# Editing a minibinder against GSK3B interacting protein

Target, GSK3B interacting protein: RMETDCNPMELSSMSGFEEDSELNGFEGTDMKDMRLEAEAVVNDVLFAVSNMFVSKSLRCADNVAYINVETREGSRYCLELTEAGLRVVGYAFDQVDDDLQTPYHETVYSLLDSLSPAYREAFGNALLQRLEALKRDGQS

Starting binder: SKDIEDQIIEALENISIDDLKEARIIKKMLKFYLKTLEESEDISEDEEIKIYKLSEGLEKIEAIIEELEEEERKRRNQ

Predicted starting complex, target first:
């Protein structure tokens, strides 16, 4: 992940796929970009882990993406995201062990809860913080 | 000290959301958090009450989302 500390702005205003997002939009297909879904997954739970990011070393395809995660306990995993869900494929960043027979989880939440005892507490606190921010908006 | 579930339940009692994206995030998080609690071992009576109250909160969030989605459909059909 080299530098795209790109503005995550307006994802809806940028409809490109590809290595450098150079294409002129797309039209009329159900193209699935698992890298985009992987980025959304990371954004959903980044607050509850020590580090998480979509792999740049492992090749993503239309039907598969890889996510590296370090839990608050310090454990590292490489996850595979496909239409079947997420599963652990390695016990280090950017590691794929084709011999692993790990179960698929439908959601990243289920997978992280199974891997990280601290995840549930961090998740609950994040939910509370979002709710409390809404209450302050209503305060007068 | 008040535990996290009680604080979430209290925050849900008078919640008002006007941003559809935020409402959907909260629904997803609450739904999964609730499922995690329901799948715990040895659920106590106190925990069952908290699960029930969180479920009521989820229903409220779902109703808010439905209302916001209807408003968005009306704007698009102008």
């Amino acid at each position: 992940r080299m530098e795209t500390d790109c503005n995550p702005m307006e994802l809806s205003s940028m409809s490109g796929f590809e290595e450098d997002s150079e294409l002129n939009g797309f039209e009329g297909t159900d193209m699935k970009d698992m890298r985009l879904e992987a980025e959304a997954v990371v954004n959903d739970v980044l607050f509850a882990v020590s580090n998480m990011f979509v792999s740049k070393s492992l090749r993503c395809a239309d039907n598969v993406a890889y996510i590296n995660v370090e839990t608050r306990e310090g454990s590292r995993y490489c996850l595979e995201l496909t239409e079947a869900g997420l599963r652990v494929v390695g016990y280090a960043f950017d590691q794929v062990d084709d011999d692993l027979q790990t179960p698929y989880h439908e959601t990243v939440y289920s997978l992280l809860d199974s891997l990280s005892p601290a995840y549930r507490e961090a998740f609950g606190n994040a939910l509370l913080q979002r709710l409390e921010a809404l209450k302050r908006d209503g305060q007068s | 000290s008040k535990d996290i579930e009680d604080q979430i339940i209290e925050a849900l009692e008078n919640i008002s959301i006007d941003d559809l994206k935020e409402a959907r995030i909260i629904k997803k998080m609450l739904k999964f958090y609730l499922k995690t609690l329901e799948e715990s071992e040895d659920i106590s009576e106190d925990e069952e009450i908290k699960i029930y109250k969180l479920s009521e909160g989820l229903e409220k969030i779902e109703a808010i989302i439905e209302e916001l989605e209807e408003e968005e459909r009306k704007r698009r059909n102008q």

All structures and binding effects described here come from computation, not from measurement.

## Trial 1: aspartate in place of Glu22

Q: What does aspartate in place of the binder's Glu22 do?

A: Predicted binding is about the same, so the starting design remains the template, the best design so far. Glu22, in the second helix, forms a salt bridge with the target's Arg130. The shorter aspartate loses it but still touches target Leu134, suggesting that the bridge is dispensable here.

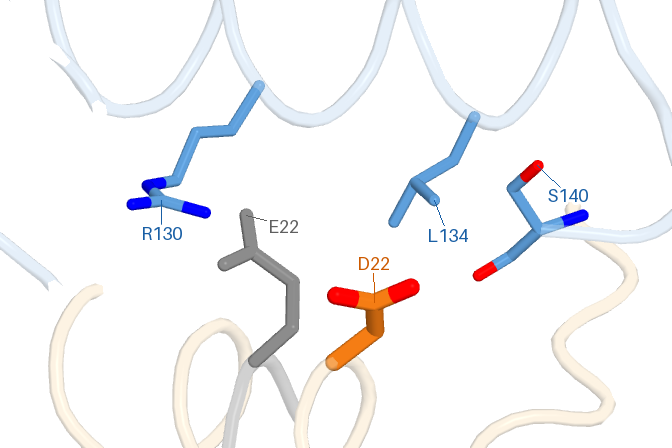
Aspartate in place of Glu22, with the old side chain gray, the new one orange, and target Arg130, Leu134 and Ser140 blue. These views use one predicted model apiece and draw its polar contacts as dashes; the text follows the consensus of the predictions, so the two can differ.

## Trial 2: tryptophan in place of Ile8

-- -- --

=== Exercise directions ===
Go through the listing, and whenever a line contains the string "Trial", copy that line.

=== Task result ===
## Trial 1: aspartate in place of Glu22
## Trial 2: tryptophan in place of Ile8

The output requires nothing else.